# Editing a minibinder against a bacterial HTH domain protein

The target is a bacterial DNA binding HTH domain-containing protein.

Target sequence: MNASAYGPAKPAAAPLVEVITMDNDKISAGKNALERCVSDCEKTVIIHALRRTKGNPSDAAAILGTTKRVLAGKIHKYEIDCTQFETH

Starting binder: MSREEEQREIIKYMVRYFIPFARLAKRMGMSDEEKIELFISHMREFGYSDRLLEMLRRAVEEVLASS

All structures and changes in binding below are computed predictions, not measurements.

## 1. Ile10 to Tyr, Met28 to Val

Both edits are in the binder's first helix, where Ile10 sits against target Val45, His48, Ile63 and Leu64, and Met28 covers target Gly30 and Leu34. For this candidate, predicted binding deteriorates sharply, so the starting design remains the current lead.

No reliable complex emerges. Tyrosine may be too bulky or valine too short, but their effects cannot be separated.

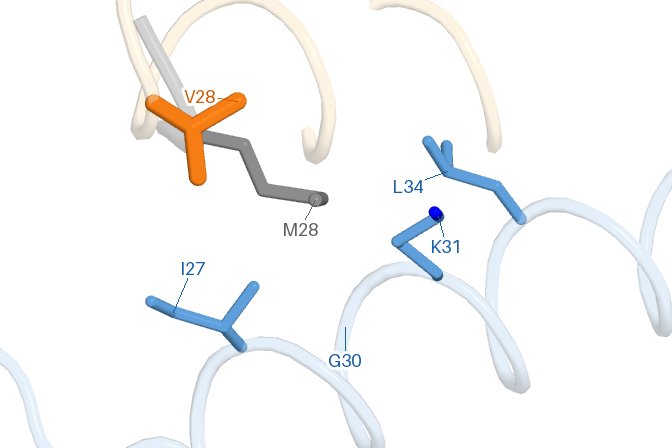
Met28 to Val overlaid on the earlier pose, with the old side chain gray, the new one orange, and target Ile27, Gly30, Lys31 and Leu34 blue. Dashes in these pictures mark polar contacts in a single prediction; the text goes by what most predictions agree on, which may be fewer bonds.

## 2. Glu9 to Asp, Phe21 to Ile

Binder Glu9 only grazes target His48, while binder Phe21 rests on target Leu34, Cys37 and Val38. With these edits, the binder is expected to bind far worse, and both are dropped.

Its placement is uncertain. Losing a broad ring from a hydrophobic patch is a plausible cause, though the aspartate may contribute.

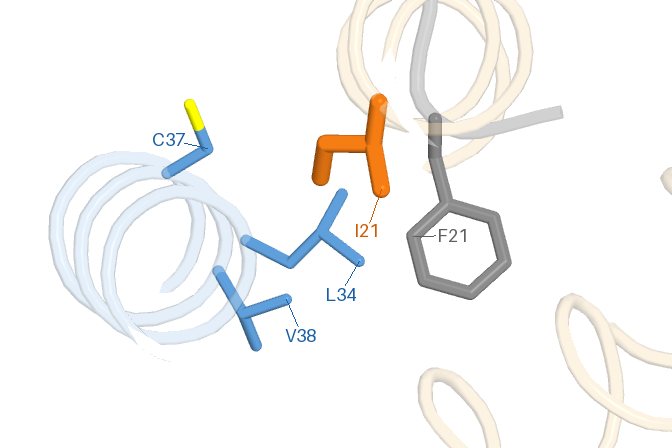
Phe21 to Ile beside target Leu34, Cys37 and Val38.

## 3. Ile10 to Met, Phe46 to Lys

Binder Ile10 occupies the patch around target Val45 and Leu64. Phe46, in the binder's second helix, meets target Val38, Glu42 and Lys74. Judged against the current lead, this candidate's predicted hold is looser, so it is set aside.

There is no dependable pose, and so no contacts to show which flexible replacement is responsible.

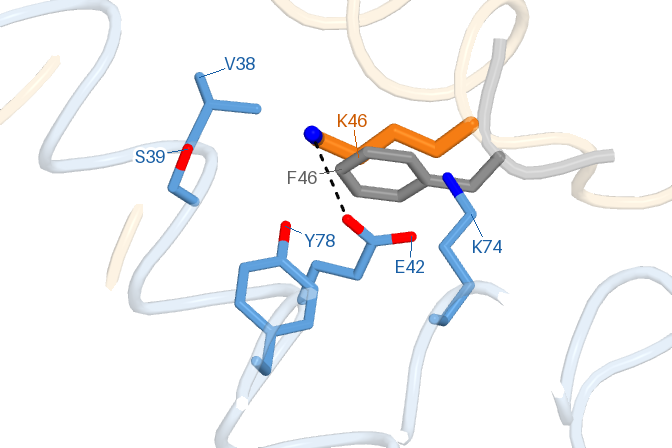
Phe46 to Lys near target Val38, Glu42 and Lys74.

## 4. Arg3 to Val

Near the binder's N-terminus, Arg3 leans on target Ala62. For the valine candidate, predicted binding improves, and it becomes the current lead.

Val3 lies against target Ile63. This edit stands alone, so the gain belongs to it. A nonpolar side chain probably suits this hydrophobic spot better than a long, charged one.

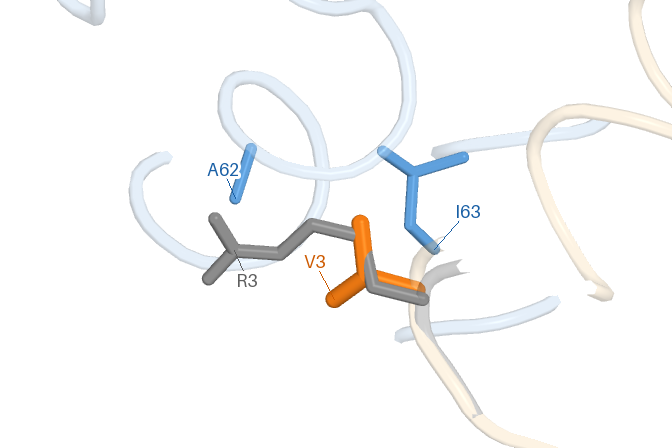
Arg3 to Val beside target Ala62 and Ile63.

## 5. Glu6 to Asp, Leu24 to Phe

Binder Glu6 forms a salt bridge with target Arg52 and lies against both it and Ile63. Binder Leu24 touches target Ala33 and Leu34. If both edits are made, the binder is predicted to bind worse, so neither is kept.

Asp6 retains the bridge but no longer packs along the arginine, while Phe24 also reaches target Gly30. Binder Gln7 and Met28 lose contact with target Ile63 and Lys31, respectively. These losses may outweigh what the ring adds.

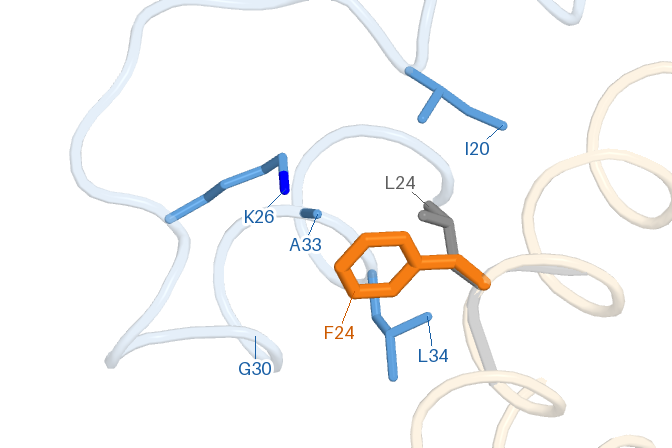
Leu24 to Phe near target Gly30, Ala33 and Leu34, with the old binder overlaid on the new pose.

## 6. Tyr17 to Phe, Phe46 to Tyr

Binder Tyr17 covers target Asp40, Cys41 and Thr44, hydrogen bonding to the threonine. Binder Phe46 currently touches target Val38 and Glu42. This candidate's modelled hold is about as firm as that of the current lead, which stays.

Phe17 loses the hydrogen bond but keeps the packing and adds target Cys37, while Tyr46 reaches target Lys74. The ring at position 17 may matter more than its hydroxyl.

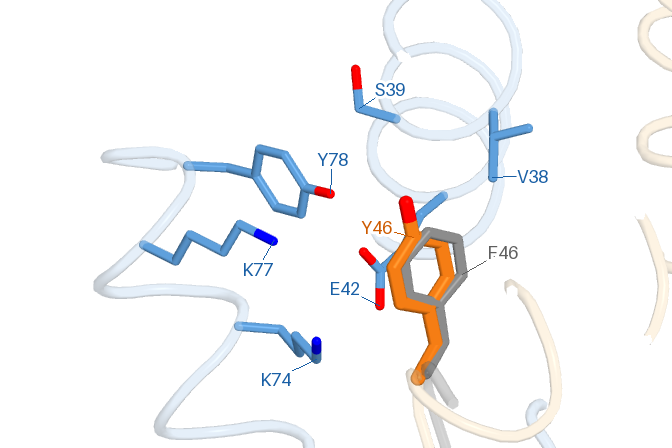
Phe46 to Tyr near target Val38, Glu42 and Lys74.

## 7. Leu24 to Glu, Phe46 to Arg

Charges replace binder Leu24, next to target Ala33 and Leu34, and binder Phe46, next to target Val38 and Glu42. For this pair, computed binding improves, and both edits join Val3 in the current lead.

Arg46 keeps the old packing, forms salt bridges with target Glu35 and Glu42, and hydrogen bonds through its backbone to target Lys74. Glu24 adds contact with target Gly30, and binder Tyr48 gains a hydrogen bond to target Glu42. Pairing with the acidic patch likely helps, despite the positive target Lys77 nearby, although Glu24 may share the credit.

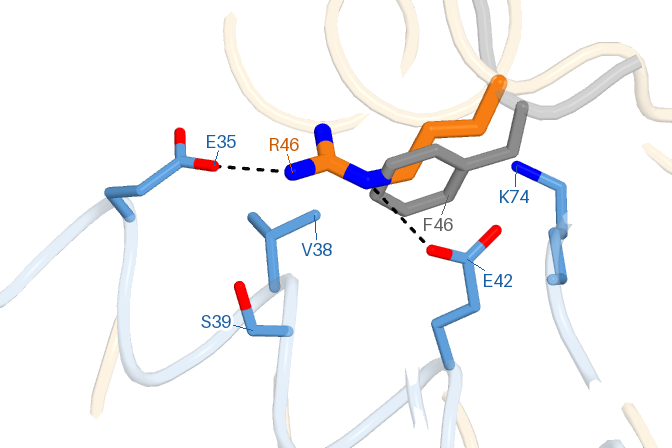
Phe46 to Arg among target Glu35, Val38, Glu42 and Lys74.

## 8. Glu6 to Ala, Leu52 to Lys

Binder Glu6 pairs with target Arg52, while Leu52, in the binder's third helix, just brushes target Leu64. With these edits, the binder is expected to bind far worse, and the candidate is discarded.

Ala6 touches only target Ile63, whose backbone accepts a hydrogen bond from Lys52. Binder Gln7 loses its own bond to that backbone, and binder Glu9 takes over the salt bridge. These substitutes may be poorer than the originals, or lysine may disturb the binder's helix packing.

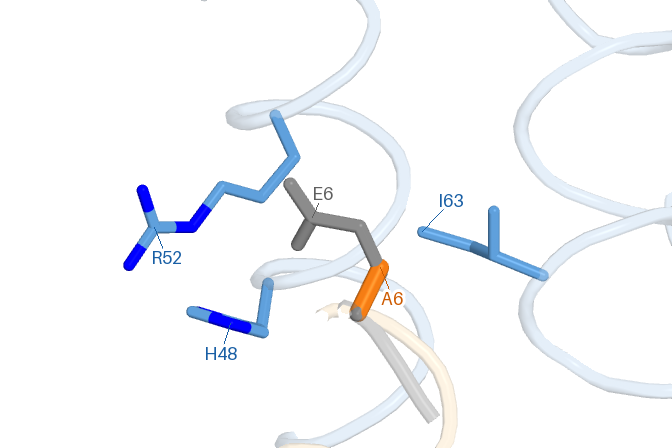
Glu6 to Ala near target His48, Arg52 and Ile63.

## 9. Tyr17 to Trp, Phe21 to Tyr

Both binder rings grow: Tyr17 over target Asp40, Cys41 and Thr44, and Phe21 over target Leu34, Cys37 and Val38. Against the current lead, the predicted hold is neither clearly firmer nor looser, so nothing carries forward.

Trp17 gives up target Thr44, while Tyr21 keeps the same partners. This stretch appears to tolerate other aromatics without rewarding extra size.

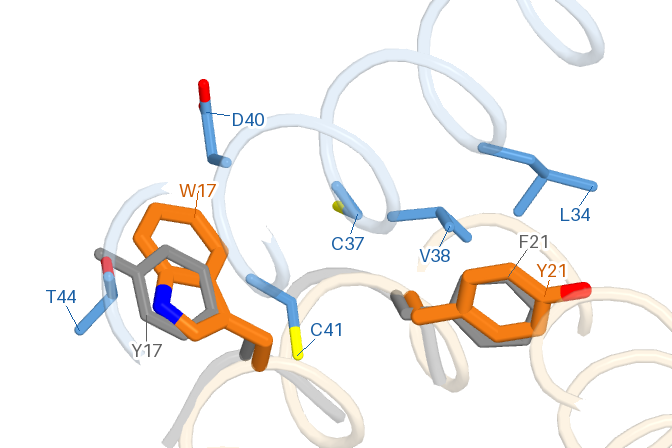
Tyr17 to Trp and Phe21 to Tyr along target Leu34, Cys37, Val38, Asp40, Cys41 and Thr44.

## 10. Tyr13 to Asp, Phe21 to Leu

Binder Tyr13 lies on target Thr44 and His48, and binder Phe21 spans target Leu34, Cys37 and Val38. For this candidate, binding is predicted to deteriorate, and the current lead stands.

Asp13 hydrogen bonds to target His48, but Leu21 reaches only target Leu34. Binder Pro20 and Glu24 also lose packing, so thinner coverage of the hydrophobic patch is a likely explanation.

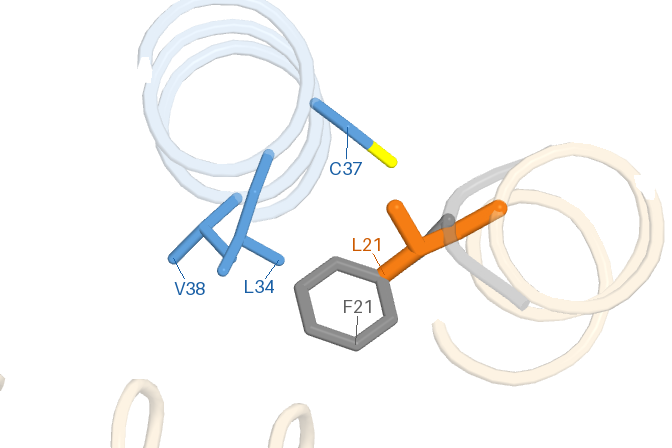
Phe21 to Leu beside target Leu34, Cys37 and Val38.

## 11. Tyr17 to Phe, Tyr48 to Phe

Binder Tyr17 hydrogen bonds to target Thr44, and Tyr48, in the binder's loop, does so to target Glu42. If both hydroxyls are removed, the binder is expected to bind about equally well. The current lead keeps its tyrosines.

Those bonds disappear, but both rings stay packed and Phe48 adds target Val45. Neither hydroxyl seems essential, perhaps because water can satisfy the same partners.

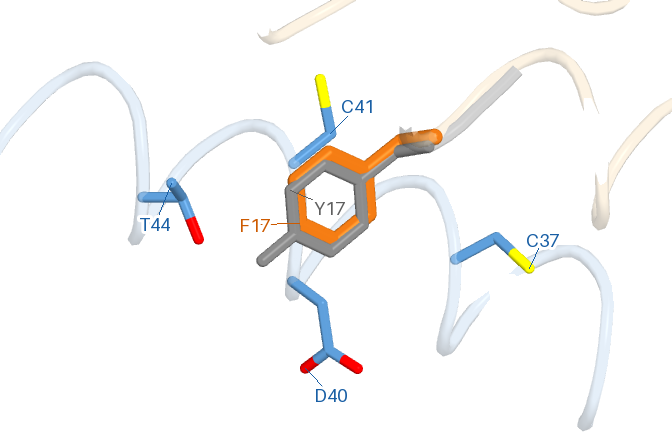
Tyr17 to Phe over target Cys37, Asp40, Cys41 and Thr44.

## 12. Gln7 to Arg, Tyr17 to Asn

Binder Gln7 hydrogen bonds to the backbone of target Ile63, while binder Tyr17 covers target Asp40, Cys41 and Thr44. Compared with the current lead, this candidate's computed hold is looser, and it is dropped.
★ ★ ★ ★
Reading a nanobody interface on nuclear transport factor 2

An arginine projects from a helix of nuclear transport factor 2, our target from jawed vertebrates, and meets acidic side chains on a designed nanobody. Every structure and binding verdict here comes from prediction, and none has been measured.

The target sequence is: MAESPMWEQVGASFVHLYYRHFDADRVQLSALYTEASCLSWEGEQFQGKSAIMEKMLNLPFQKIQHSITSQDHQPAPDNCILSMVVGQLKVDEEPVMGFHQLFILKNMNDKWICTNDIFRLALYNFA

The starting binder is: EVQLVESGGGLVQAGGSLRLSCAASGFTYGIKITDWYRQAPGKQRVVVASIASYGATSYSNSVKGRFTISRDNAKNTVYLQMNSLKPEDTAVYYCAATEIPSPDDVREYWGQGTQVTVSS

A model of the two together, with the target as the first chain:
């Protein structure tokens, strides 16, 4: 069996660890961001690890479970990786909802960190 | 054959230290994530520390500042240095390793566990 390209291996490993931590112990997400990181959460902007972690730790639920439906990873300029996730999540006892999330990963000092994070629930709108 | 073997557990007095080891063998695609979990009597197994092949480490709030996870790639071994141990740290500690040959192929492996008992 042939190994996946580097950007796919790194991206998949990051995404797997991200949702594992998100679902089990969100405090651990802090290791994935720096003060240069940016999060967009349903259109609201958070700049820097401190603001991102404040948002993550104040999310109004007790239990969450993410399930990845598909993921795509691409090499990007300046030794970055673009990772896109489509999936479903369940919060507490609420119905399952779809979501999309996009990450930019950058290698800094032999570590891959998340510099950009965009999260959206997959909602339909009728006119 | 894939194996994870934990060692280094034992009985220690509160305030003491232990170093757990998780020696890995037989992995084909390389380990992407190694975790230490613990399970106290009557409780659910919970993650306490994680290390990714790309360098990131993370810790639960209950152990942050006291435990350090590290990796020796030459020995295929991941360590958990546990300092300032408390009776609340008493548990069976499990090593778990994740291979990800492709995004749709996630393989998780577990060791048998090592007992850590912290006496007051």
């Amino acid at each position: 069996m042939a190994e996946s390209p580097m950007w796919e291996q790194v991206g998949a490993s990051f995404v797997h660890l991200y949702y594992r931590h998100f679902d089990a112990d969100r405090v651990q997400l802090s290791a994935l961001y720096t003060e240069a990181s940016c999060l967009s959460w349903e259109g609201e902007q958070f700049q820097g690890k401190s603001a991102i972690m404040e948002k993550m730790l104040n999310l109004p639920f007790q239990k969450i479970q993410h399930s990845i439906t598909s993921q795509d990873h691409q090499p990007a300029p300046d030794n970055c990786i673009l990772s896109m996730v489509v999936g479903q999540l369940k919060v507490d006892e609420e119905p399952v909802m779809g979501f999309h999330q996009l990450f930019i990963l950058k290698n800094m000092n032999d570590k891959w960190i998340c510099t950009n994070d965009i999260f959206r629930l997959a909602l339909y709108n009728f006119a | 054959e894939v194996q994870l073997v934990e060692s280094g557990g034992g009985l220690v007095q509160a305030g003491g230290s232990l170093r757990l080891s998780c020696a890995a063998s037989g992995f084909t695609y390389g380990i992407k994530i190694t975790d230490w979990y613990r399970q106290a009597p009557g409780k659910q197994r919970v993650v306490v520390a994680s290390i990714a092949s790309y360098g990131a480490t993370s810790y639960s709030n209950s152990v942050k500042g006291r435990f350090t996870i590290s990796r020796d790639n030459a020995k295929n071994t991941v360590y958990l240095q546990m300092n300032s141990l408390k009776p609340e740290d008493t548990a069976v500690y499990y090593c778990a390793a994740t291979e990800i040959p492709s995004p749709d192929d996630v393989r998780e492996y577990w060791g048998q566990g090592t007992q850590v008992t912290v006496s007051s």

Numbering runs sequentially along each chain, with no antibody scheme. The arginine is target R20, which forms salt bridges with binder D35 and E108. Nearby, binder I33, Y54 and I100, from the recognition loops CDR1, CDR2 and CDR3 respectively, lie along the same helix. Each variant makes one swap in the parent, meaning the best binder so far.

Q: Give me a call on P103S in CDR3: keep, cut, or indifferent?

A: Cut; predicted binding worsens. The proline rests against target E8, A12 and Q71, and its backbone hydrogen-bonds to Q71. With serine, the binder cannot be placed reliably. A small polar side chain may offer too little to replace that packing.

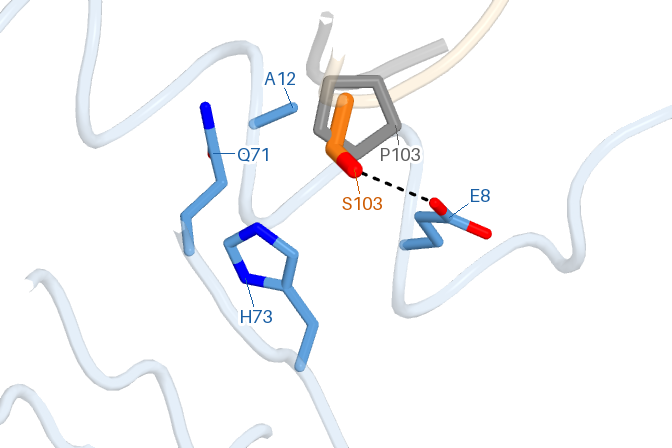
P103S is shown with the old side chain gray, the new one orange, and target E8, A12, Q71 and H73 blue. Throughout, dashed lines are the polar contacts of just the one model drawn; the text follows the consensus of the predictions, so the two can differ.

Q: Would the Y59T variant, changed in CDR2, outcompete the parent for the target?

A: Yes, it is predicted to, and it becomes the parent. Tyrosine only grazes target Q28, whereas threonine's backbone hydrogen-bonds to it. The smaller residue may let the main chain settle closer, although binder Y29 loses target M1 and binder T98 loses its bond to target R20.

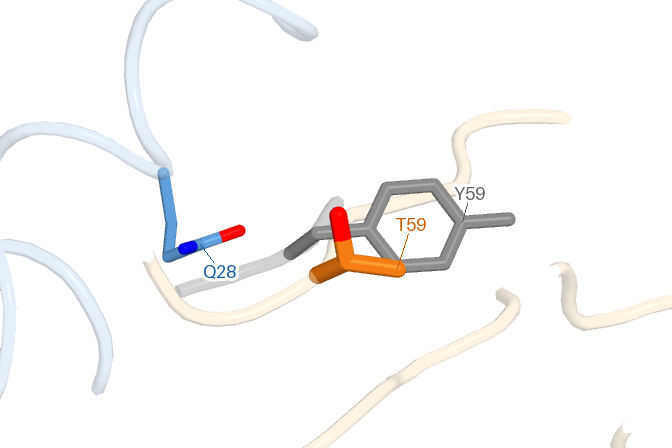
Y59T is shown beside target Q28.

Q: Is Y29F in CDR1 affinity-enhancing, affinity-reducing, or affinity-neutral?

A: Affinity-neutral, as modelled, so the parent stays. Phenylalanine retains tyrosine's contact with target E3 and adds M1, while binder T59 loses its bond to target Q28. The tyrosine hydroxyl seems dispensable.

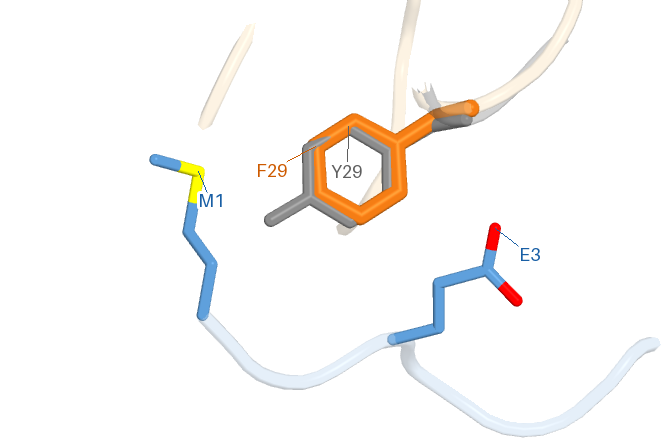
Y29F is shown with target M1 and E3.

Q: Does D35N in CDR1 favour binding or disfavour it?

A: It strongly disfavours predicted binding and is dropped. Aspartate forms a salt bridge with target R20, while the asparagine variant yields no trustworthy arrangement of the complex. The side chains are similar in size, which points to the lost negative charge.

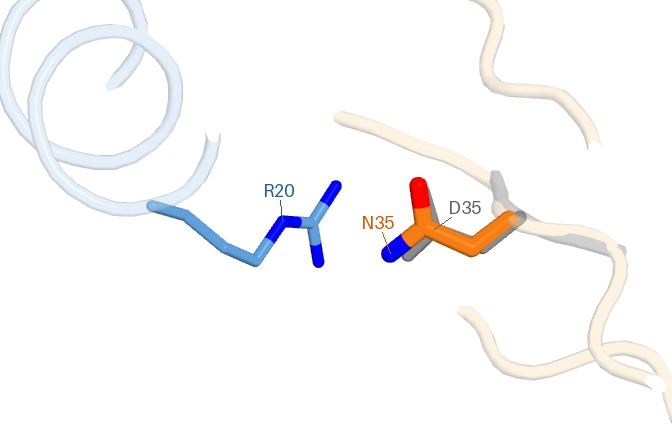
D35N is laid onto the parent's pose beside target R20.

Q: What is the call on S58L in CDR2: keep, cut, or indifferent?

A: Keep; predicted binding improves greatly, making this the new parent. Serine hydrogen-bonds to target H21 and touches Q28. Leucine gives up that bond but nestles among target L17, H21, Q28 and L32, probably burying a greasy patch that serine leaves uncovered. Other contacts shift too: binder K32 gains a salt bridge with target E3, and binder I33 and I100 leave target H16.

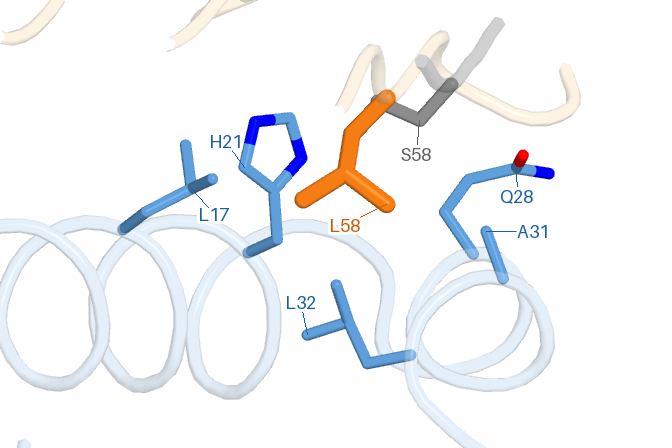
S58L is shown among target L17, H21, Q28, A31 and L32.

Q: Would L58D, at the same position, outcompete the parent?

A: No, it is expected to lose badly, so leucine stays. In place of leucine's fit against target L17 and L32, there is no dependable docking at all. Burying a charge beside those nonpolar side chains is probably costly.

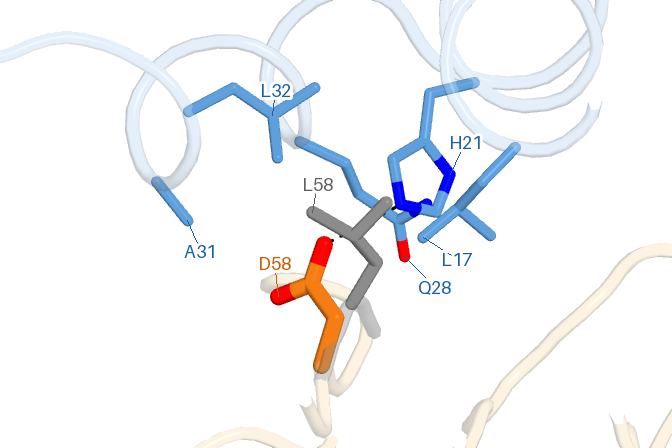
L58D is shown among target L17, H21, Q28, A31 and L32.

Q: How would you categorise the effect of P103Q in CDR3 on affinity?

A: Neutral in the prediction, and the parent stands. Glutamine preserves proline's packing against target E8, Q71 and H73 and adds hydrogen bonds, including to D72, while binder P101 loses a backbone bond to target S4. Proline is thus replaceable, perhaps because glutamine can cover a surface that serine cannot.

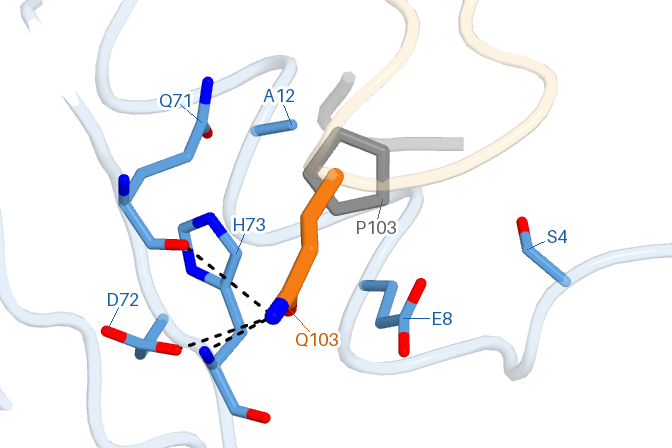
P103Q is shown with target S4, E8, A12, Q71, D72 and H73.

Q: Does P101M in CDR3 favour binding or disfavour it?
★ ★ ★ ★
**EXERCISE REQUIREMENTS**
Please print the lines above word for word, starting at the one with "Q: Would L58D, at" and ending at the one with "Q: Does P101M", both included, and without any picture.

**OUTPUT BELOW**
Q: Would L58D, at the same position, outcompete the parent?

A: No, it is expected to lose badly, so leucine stays. In place of leucine's fit against target L17 and L32, there is no dependable docking at all. Burying a charge beside those nonpolar side chains is probably costly.

L58D is shown among target L17, H21, Q28, A31 and L32.

Q: How would you categorise the effect of P103Q in CDR3 on affinity?

A: Neutral in the prediction, and the parent stands. Glutamine preserves proline's packing against target E8, Q71 and H73 and adds hydrogen bonds, including to D72, while binder P101 loses a backbone bond to target S4. Proline is thus replaceable, perhaps because glutamine can cover a surface that serine cannot.

P103Q is shown with target S4, E8, A12, Q71, D72 and H73.

Q: Does P101M in CDR3 favour binding or disfavour it?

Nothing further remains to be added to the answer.